- Other names: FLIP, EndoFlip

= Functional Lumen Imaging Probe =

Medical exam of the esophagus

Functional Lumen Imaging Probe (FLIP) is a test used to evaluate the function of the esophagus, by measuring the dimensions of the esophageal lumen using impedance planimetry. Typically performed with sedation during upper endoscopy, FLIP is used to evaluate for esophageal motility disorders, such as achalasia, diffuse esophageal spasm, etc.

==Procedure==
FLIP is most often performed immediately following upper endoscopy (EGD). EGD helps to rule out a mechanical obstruction as a cause for symptoms, and also provides an estimation on the distance from the incisors to the EGJ.

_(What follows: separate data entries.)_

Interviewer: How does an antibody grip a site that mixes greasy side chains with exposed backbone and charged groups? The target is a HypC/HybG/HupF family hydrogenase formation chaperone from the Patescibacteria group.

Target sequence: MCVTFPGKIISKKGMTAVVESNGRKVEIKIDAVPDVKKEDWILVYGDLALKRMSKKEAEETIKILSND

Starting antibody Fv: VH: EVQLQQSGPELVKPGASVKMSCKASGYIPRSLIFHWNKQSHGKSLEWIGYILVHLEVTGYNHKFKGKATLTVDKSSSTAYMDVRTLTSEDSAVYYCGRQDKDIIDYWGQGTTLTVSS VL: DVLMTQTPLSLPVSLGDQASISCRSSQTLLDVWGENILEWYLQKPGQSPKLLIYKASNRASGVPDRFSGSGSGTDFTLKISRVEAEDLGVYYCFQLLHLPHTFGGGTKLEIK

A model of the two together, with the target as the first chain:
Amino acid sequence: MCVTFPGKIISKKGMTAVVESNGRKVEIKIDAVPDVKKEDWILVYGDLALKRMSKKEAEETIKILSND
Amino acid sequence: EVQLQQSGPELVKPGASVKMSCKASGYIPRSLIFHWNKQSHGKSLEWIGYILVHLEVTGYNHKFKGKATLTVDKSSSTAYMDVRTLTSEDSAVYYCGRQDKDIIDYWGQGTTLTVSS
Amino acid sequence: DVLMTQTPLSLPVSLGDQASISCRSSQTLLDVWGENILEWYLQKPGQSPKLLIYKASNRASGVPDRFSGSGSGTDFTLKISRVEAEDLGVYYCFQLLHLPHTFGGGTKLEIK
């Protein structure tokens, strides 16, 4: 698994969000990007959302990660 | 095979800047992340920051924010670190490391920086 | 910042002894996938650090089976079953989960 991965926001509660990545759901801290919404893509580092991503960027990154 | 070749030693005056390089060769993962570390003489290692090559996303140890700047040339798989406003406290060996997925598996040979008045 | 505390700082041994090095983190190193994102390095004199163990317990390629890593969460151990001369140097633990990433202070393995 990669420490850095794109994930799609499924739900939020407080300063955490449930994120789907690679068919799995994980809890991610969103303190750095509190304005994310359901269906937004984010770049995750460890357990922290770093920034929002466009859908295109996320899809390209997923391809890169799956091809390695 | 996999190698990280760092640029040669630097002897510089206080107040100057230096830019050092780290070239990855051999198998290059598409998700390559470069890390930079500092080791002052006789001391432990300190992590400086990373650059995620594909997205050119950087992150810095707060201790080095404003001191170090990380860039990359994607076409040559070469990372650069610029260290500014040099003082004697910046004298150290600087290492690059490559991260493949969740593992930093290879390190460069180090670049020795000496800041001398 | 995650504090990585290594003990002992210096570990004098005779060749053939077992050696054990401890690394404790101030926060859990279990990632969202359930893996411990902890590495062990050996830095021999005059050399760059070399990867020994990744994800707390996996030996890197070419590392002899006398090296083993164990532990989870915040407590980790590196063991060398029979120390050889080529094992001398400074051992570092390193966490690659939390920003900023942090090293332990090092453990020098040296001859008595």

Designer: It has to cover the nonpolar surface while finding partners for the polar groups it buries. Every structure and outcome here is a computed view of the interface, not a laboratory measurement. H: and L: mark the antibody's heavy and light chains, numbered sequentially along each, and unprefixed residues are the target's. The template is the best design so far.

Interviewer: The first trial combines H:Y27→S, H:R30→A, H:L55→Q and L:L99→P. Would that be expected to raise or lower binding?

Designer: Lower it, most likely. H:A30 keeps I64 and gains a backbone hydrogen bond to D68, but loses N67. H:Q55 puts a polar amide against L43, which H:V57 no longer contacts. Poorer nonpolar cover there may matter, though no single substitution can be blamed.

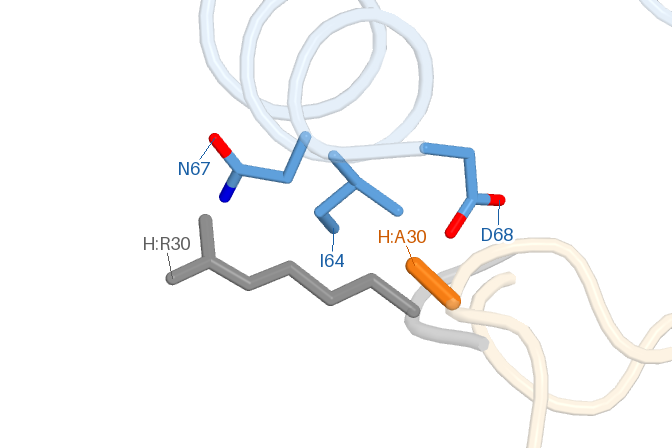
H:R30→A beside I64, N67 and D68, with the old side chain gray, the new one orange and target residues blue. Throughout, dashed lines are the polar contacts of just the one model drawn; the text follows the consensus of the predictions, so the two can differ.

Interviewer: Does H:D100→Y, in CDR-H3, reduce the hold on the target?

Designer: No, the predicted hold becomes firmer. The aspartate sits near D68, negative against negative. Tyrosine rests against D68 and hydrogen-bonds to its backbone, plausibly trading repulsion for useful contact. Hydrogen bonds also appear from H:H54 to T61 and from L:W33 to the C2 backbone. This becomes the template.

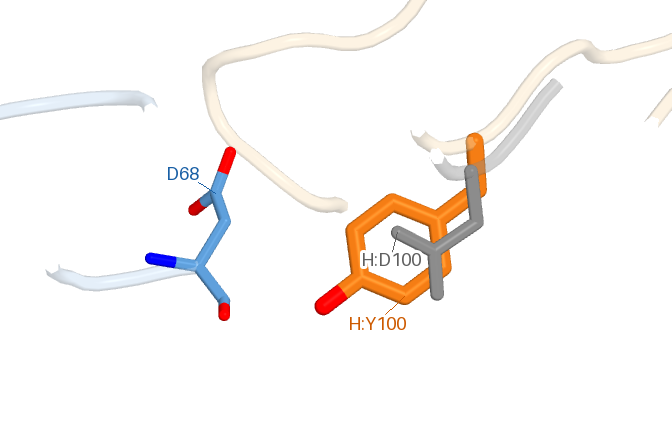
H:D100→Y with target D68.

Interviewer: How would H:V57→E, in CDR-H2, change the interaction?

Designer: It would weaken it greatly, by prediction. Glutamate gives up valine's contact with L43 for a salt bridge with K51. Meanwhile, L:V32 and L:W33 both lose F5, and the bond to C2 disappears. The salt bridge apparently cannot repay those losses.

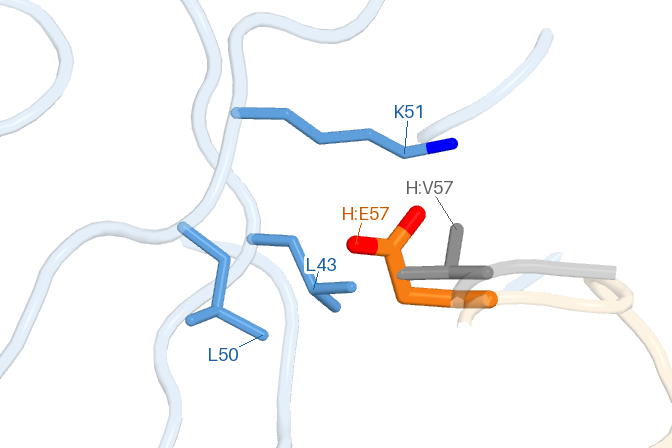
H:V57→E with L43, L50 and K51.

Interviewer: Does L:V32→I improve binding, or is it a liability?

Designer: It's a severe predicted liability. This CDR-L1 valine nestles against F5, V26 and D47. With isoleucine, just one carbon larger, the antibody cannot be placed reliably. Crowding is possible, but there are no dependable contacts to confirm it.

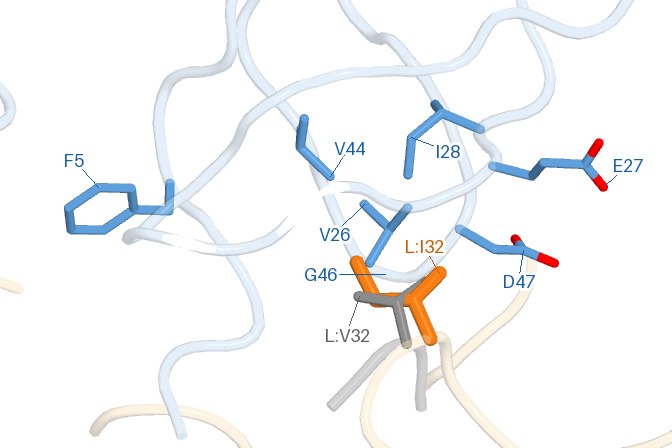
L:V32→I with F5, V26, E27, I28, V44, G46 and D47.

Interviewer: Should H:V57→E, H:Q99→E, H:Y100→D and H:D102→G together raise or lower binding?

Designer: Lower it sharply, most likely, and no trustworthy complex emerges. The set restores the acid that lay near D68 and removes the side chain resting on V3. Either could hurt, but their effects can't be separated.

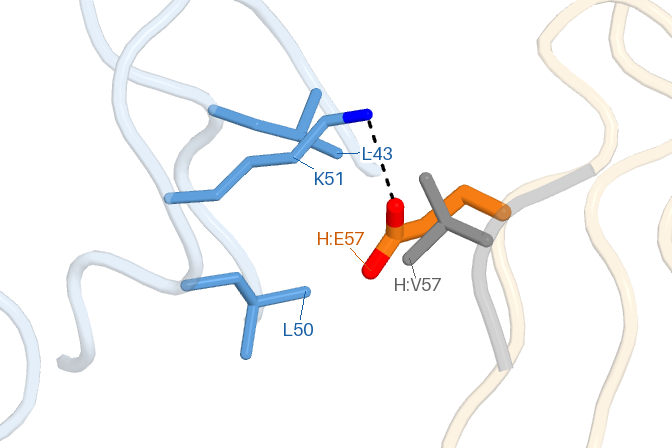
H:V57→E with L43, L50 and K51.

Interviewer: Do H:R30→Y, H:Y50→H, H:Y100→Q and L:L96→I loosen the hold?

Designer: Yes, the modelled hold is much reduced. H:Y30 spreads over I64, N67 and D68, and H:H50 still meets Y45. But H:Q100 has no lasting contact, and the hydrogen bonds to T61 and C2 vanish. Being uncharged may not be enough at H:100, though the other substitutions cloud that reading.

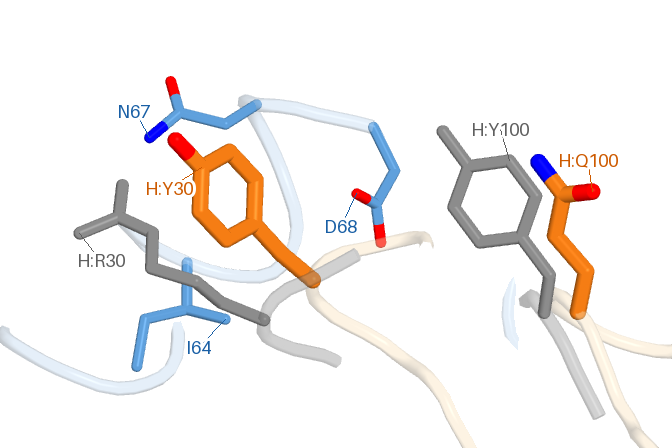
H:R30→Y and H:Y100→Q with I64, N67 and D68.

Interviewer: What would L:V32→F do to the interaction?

FLIP uses impedance planimetry to measure the cross sectional area of the esophageal lumen. The FLIP device consists of a balloon that encases a catheter with multiple pairs of impedance electrodes. Two catheter configurations are available, which are 8 cm and 16 cm in length. The 8 cm catheter includes 16 sensors spaced 0.5 cm apart, and is used to evaluate esophagogastric junction (EGJ) distensibility and CSA. Alternatively, the 16 cm catheter has 16 sensors spaced 1 cm apart, and may be used to evaluate contractility via secondary peristalsis patterns, in addition to evaluating the esophagogastric junction (EGJ).

Following upper endoscopy, the balloon is inserted into the esophagus and the balloon is distended with a fluid with known properties (e.g. conductivity and volume). Each electrode then measures impedance, and a single pressure sensor at the end of the device measures pressure within the balloon.

==Results==
The distensibility index (DI) is the most studied and most helpful result obtained with FLIP testing. The normal DI ranges from 3.1 to 9.0 mm2 per mmHg. As the balloon is distended, the results of secondary esophageal secondary contractions may be seen via FLIP panometry. Possible results may include: repetitive anterograde contractions (a normal finding), repetitive retrograde contractions (abnormal), absent contractility, and other abnormalities.

==Indications==
FLIP may be used for several indications to evaluate esophageal symptoms, such as dysphagia, chest pain, or regurgitation, or to assess response to treatment. FLIP is used to evaluate for esophageal motility disorders, such as achalasia, diffuse esophageal spasm, etc. FLIP may be used as a complementary or alternative to esophageal manometry for evaluating esophageal outflow obstructive disorders, including achalasia. FLIP may be used as a complementary test for barium esophagram for evaluating esophageal outflow obstructive disorders. FLIP may be used to assess the effect of treatment for achalasia.

FLIP is recommended to further evaluate suspected esophagogastric junction outflow obstruction (EGJOO) where the manometry is normal or borderline. FLIP measurements may be used to guide intraoperative reflux surgery, or to assess the degree of fibrostenotic disease from eosinophilic esophagitis. FLIP may be used to guide endoscopic dilation of esophageal strictures.

While recommendations exist for its use, the evidence supporting the use of FLIP is of very low quality and further research would be useful in more clearly defining its role.

==History==
Early development of impedance planimetry for evaluating the gastrointestinal tract began in the 1980s. FLIP was first developed with a short balloon catheter, which measures distension across the esophagogastric junction. A second generation device was later released, which measures secondary peristalsis proximal to the EGJ.